What the task requires> Go over the lines below, and when one contains the word "family", copy it.

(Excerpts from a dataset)
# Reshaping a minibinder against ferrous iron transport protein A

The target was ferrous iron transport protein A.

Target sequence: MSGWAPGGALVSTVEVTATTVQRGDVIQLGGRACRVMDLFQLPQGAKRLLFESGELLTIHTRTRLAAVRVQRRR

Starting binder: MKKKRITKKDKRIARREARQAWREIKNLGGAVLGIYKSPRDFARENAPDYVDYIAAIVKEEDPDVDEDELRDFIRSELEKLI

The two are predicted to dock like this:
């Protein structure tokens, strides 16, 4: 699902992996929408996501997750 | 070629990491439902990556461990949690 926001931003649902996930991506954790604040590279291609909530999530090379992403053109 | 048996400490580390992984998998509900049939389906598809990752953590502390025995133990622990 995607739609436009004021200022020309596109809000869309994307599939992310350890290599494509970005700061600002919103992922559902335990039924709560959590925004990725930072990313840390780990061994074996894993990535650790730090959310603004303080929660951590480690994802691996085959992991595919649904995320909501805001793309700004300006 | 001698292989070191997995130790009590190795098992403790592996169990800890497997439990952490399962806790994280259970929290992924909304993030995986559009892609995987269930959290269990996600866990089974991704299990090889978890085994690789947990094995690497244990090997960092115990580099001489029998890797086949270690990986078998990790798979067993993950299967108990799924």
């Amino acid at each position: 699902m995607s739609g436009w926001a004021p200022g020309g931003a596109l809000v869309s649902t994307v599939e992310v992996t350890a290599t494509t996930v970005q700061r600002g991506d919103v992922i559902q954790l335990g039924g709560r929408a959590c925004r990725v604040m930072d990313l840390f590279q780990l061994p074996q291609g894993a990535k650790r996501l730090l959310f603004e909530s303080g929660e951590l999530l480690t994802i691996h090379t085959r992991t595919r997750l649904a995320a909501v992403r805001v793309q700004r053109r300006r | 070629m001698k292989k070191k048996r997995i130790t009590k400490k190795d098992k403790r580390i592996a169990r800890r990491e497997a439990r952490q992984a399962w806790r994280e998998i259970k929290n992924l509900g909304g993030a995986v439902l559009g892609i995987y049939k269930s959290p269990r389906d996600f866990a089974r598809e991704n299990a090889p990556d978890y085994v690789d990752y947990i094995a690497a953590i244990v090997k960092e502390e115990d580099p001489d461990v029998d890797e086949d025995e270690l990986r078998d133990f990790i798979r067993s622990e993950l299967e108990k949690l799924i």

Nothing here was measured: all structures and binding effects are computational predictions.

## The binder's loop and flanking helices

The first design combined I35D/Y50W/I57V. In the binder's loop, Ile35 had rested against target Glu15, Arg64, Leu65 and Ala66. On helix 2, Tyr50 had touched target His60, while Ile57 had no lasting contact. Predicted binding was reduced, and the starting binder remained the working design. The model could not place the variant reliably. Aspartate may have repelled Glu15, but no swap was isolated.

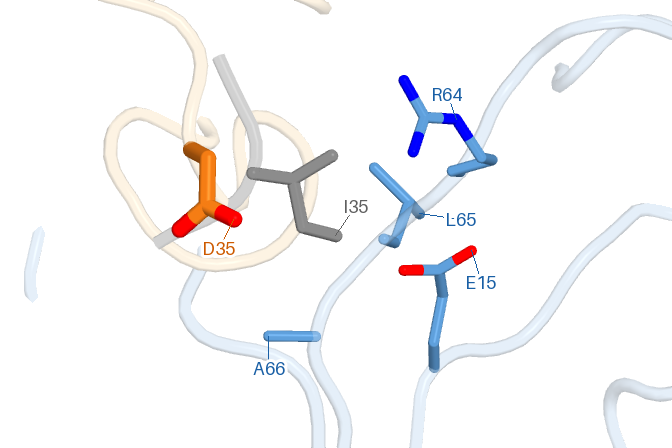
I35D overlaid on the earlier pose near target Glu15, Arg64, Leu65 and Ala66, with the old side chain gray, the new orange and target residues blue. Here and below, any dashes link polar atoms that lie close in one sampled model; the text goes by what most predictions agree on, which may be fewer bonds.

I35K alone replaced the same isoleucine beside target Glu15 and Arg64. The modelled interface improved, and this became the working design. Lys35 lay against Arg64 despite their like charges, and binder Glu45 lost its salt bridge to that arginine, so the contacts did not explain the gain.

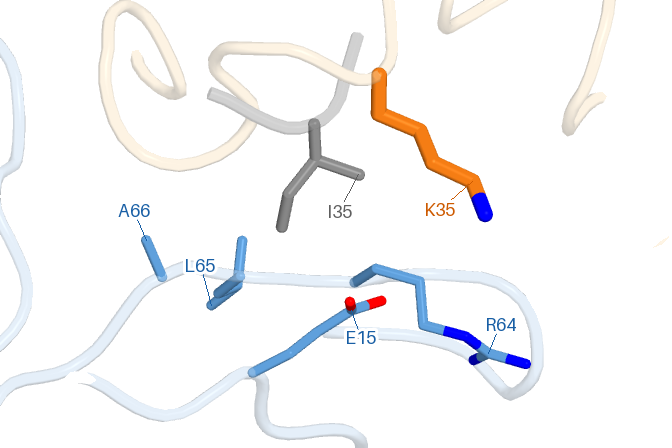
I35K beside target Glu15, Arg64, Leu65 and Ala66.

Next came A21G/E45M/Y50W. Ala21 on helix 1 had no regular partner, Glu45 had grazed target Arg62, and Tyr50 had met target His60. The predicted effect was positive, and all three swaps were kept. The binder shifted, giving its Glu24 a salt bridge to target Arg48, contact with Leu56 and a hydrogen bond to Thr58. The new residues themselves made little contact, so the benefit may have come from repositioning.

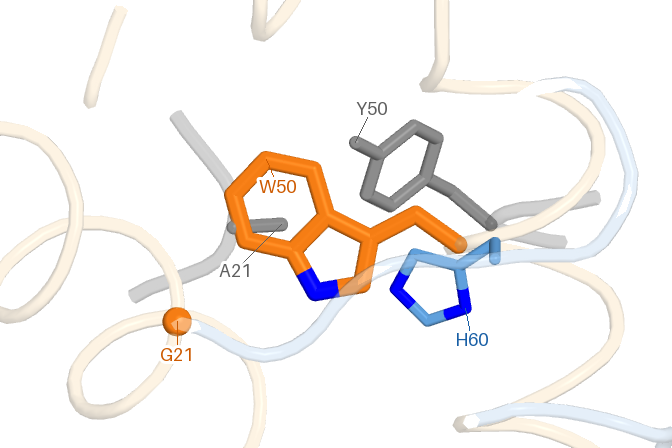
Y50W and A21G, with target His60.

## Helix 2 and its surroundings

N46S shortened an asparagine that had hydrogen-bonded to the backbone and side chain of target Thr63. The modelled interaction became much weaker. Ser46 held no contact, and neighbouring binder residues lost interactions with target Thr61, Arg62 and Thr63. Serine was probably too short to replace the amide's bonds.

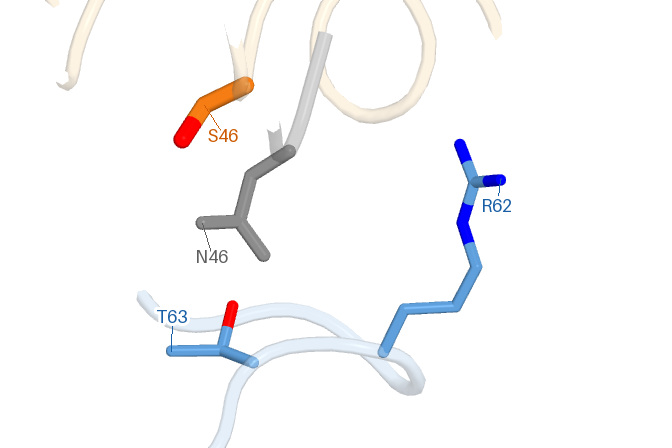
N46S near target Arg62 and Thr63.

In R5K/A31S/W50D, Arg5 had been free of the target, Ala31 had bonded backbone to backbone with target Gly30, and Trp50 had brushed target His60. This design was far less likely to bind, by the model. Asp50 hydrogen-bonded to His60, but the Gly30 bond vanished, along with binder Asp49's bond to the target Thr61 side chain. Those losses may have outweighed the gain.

---

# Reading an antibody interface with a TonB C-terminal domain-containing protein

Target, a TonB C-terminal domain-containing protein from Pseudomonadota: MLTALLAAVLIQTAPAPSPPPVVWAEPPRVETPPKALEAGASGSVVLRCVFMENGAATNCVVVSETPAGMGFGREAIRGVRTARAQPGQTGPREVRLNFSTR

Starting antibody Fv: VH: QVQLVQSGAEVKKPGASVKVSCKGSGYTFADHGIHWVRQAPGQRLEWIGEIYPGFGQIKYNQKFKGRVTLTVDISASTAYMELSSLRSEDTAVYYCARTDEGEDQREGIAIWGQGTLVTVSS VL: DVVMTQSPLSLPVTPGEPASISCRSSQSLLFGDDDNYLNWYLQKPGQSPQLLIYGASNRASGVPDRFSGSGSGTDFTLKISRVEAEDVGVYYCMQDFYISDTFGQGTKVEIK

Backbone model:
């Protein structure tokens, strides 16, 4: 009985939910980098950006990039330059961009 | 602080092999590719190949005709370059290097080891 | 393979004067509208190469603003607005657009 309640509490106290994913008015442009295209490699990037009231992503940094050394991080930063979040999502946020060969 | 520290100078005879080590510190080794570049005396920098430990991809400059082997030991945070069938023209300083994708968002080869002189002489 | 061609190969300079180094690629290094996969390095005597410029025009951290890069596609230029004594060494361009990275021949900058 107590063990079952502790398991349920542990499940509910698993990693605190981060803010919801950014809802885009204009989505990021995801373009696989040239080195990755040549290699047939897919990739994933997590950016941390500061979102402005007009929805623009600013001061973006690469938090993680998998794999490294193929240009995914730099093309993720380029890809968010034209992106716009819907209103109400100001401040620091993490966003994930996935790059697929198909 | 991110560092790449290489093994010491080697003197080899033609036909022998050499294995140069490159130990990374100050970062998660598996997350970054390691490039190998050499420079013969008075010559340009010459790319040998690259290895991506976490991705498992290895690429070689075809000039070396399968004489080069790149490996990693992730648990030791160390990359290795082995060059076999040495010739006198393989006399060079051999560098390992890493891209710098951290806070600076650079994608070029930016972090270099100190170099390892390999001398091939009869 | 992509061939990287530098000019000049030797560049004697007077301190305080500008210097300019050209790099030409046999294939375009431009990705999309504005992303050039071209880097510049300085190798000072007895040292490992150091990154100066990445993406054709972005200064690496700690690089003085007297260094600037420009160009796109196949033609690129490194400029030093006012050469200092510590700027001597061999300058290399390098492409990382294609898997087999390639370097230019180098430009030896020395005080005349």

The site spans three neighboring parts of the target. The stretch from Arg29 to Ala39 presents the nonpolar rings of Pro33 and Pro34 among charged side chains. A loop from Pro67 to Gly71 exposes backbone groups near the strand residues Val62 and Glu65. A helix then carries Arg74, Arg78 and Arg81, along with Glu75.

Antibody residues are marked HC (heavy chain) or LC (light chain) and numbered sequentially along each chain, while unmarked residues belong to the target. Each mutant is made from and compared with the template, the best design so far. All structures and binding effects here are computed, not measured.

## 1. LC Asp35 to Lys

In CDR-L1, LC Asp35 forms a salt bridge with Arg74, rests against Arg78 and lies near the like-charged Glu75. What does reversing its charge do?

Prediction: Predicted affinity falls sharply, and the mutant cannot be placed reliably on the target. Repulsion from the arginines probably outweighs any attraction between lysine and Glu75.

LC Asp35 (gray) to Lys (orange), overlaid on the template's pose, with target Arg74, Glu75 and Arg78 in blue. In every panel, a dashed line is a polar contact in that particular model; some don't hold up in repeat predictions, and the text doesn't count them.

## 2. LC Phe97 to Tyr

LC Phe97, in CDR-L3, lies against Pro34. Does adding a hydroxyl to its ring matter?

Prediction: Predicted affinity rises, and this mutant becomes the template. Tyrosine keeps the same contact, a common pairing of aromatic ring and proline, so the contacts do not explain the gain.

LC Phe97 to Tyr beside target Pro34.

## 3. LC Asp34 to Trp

...

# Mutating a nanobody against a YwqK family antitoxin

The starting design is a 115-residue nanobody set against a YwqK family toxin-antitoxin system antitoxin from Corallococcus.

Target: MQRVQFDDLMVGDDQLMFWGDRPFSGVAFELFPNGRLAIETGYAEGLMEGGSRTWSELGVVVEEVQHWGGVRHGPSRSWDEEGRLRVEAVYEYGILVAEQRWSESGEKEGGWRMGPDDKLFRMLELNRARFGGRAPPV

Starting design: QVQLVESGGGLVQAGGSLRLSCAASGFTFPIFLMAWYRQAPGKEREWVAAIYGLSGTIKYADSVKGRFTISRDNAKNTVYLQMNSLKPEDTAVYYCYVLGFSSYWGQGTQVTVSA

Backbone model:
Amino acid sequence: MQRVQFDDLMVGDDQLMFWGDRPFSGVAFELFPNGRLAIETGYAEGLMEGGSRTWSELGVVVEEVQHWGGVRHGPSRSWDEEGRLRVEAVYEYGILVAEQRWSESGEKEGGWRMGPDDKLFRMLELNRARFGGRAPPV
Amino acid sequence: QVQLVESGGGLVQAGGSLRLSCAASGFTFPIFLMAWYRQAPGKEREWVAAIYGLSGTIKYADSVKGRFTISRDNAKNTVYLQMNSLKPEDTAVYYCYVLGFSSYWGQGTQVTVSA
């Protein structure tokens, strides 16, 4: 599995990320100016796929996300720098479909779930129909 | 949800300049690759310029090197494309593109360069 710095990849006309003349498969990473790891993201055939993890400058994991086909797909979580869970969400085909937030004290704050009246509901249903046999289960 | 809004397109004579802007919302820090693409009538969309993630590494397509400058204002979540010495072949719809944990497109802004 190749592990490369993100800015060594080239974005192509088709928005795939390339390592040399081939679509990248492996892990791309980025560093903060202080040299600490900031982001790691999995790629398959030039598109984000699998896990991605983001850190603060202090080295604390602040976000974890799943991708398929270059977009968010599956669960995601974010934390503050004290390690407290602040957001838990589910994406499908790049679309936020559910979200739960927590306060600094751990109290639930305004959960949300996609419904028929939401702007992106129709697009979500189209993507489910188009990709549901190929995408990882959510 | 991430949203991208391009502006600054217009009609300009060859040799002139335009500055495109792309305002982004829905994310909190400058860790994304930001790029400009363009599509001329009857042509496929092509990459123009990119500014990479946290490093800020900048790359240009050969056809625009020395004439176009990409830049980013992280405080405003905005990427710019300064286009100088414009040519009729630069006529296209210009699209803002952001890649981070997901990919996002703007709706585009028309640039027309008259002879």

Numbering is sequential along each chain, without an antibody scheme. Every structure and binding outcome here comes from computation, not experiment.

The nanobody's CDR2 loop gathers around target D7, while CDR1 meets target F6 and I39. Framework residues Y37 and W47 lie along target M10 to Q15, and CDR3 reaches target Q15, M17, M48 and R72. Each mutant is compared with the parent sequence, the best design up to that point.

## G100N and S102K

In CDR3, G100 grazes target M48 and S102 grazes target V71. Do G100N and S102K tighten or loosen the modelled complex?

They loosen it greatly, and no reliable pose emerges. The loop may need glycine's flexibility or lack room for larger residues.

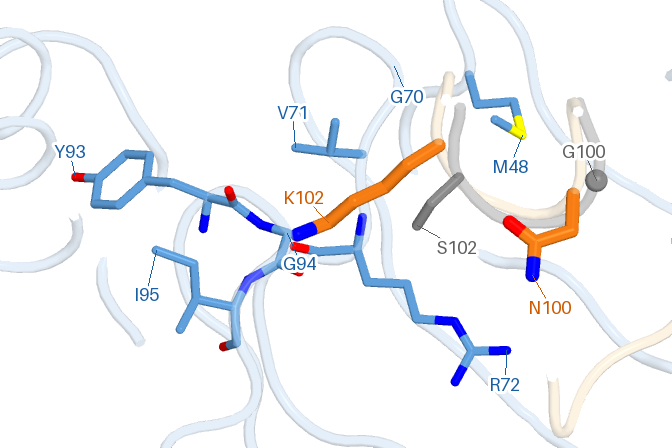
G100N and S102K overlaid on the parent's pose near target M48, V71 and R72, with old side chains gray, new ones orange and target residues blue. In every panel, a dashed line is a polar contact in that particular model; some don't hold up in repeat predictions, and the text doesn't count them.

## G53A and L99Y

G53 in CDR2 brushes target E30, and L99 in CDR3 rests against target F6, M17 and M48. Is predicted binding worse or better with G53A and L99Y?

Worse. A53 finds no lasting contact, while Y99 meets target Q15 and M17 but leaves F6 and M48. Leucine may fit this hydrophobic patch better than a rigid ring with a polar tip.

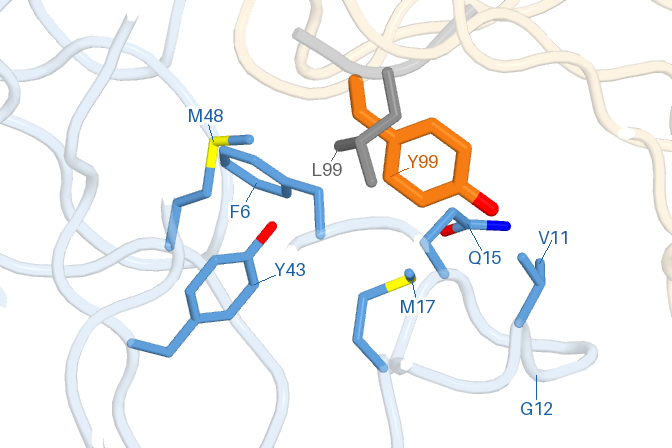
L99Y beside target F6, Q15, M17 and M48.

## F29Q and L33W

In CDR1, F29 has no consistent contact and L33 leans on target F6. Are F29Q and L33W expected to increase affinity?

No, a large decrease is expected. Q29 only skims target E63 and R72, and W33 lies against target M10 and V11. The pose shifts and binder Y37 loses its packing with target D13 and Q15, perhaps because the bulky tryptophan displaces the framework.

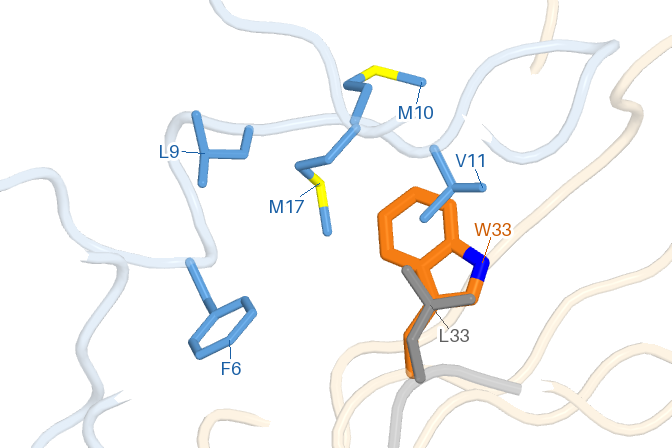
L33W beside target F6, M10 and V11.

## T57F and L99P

Answer to the problem>
# Mutating a nanobody against a YwqK family antitoxin
The starting design is a 115-residue nanobody set against a YwqK family toxin-antitoxin system antitoxin from Corallococcus.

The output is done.